咪咪,咪咪,快进来,咪咪!我称呼它,用我给白猫的名字。
黑猫朝我喵了一声,优雅地走了进来。它走到客厅中央坐下,朝着我再喵一声。
咪咪,咪咪,你怎么会来呢?我不假思索地弯腰从沙发底下抽出给白猫用过的
坐垫放到它面前。黑猫闻了闻,坐了上去。
咪咪,咪咪,你知道咪咪去哪儿了对吧?你是来找它的吗?我不在家的这段时
间你是不是来过好几次了?咪咪,咪咪,它到底发生了什么事情?
黑猫在我一连串的疑问里喵了一声,伸开前爪趴伏下去。

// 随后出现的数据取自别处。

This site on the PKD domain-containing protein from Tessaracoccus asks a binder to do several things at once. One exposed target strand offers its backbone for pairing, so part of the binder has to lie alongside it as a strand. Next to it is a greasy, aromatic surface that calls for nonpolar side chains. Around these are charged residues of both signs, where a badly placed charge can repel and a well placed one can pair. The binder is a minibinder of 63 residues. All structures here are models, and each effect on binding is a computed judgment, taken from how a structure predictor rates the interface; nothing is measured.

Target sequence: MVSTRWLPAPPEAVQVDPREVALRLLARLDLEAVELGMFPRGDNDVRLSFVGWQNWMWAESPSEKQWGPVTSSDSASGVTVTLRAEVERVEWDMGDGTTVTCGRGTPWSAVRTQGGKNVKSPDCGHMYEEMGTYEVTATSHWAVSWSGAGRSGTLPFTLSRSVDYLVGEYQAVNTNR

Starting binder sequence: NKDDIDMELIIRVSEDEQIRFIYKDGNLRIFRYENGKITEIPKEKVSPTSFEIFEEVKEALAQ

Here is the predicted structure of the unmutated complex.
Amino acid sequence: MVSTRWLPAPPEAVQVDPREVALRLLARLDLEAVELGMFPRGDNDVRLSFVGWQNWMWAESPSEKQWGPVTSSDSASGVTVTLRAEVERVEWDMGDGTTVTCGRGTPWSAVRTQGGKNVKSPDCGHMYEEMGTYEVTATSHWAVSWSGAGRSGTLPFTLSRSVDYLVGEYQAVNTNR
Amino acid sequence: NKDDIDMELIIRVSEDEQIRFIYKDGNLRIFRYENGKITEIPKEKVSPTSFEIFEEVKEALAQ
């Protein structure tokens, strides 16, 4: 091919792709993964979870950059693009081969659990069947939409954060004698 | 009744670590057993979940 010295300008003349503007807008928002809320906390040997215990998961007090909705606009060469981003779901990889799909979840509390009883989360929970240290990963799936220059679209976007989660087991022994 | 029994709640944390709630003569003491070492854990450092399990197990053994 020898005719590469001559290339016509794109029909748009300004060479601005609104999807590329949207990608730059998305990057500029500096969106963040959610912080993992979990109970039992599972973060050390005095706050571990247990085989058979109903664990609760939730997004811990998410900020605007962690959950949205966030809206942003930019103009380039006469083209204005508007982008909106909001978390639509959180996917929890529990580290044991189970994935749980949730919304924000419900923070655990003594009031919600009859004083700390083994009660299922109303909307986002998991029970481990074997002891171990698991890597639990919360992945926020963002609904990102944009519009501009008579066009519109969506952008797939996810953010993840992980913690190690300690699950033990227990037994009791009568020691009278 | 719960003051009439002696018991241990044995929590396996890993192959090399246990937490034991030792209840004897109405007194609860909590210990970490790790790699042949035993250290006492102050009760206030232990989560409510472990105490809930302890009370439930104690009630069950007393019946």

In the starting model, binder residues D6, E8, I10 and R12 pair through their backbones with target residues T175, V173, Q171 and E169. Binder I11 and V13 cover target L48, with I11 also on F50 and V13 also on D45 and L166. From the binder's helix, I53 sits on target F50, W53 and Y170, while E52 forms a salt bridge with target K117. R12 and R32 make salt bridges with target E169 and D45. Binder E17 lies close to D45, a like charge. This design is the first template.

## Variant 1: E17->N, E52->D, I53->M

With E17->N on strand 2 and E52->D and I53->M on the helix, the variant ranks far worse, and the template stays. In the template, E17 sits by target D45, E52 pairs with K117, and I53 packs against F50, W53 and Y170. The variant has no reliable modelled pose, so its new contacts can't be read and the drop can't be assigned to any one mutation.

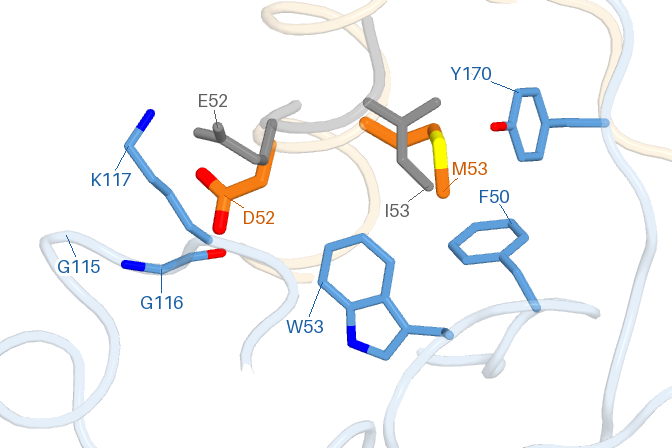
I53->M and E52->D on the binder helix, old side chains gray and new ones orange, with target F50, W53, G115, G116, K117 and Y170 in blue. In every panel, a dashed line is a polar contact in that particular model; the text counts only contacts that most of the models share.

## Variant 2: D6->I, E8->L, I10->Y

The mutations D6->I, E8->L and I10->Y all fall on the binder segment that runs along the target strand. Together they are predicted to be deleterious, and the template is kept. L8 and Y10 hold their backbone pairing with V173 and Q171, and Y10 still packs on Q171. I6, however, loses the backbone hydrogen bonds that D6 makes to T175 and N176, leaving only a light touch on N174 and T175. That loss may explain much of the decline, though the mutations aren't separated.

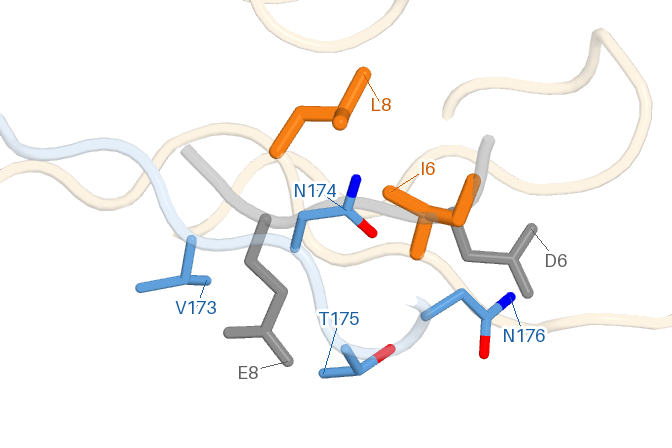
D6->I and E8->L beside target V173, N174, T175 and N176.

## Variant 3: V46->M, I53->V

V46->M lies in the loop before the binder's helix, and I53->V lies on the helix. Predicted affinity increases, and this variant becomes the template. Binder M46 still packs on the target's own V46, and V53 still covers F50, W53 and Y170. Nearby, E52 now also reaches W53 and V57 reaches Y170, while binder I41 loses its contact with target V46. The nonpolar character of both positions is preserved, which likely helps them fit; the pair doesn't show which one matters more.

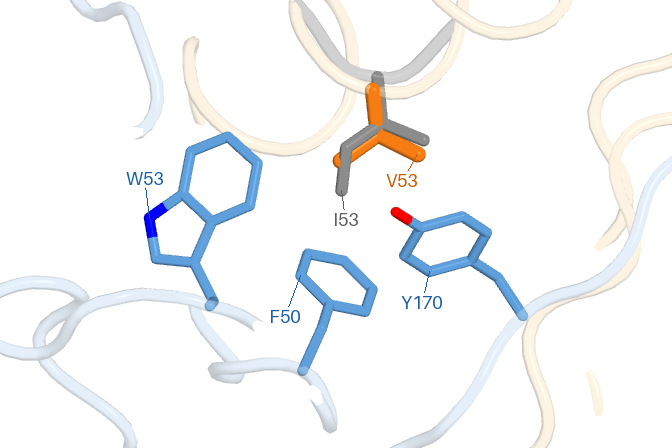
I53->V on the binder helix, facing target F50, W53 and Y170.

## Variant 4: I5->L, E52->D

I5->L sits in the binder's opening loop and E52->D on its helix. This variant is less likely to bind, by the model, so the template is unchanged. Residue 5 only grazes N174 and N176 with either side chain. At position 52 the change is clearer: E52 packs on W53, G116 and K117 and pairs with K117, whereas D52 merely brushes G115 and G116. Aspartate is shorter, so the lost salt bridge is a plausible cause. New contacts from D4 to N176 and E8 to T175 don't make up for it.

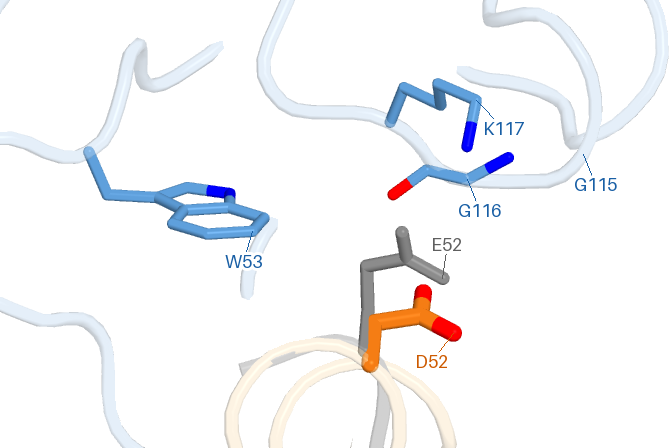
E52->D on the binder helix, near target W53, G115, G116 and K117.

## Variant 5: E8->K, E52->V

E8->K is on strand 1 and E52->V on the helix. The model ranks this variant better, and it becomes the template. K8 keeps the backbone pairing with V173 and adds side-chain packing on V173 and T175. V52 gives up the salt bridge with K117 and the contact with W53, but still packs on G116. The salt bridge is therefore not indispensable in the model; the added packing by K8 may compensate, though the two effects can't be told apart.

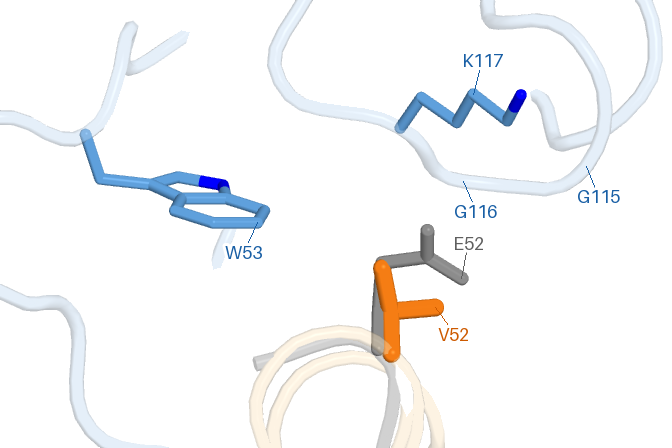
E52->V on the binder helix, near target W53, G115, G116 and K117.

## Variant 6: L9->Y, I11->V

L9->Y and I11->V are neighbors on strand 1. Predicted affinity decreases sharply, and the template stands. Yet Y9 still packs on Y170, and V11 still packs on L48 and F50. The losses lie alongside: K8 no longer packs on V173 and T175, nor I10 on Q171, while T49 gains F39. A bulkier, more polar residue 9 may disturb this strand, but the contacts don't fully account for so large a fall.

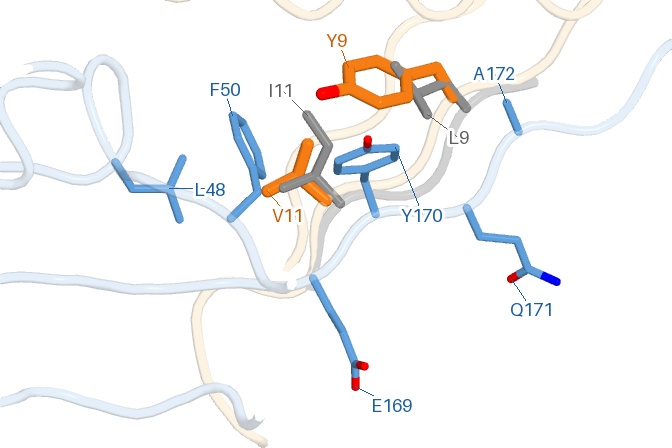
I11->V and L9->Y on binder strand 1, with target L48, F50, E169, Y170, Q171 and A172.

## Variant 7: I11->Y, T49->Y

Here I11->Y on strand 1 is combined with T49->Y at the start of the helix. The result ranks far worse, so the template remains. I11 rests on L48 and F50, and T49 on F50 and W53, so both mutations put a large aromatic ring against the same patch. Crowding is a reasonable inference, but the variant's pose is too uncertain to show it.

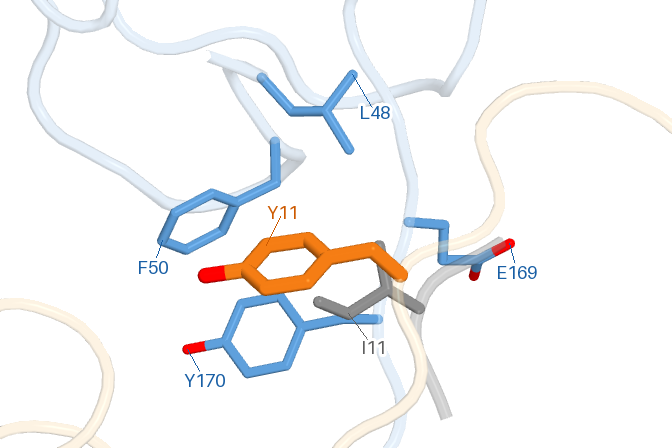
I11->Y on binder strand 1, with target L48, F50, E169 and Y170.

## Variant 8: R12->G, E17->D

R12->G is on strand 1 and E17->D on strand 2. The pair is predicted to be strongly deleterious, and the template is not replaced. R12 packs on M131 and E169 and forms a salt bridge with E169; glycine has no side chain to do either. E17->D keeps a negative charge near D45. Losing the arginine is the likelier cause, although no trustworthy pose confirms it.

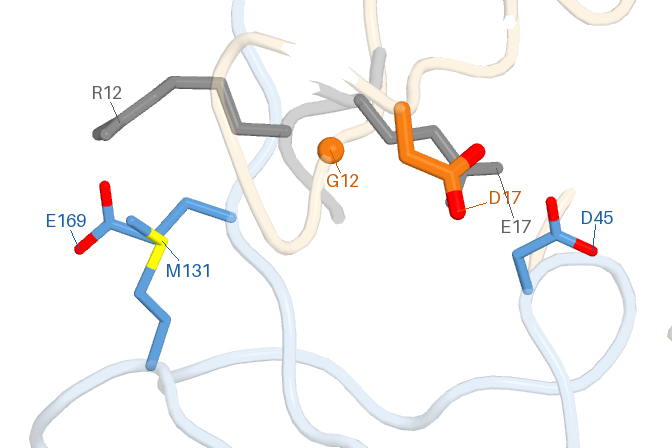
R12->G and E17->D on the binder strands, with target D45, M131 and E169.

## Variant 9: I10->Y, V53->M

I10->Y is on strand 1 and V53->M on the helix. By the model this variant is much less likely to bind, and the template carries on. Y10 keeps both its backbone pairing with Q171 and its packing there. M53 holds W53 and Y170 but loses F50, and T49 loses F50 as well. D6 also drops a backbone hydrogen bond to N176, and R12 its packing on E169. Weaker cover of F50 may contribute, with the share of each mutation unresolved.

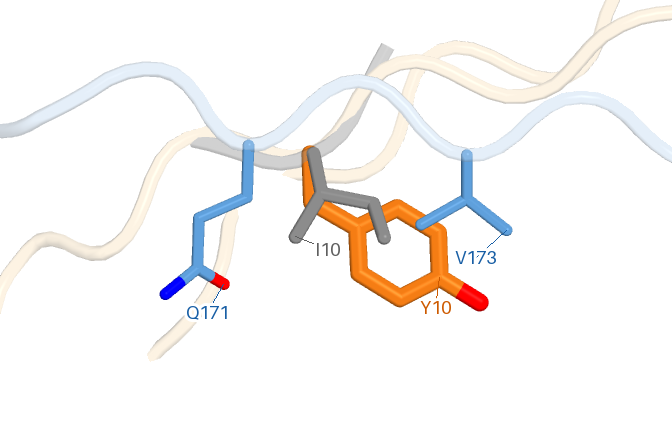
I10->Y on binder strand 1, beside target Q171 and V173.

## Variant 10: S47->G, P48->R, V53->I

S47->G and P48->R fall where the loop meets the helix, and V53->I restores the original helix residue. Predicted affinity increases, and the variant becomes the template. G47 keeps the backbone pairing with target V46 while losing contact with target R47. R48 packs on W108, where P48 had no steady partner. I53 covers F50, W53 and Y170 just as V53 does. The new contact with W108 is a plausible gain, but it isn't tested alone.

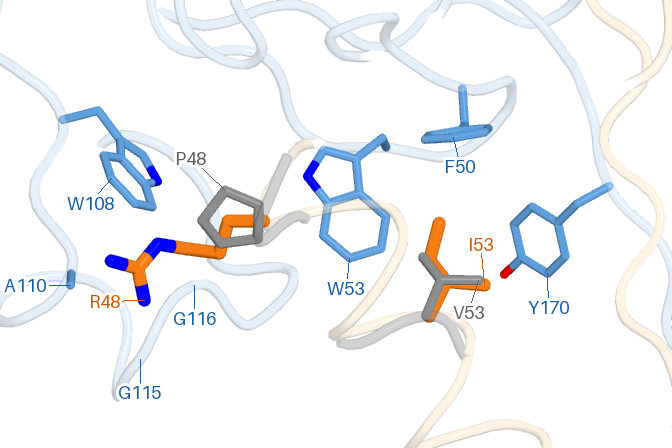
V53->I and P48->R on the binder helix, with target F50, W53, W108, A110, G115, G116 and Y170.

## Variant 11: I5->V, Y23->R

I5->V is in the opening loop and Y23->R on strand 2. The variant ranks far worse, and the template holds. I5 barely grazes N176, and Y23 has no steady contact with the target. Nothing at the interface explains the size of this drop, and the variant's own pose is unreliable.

它哀伤地看着我,金
黄色的圆眼睛一动不动。我被它眼里的哀伤感染了,已经淡忘了的疼痛又笼罩了过
来,我靠在沙发上,闭目伤感。黑猫瘦了,瘦得厉害,称得上娇小玲珑了。看来猫
也和人一样,也会被配偶离散的疼痛折磨着。它竟然会来我这里,它竟然知道来我
这里!我在内心里感叹不已。
脚背上一阵柔软的毛茸茸的暖热。多么熟悉的感觉。白猫常给我的。我睁开眼,
看见黑猫像白猫一样偎着我的脚。像白猫一样在我仰靠在沙发上情绪低落的时候,
靠过来。一瞬间,我明白了黑猫来家的缘由。是白猫让它来的!是白猫让它来的!
让它代替它继续我和它之间的情意!它肯定把一切都告诉给了它。它让它知道它有
一个善待它的孤独一人的朋友需要它的友谊和陪伴!要它在它不在的时候把对我的
爱接过来,传下去!
它们竟然懂得把爱传承下去。
我抱起黑猫,任凭自己涕泪交加。白猫啊,你还对黑猫说了什么?你一直信守
着每天都来陪伴我,是想让我明白陪伴的重要吗?你让黑猫来继续你对我的爱是想
告诉我什么吗?张玲说得对,人不如猫啊。我不如你,对爱情不如你勇敢不如你彻
底也不如你决绝,对亲情更不如你,我竟然从未想到应该教会儿子去传承爱,我竟
然从未想过应该为儿子当一个把爱坚持下去的榜样……我抱着黑猫按下了张玲的电
话。我想请她吃顿饭,想问问她关于儿子小时候的日记誊写好了吗?想带上日记和
台历去看看儿子。或许,或许还可以约上她和黑猫,一起去。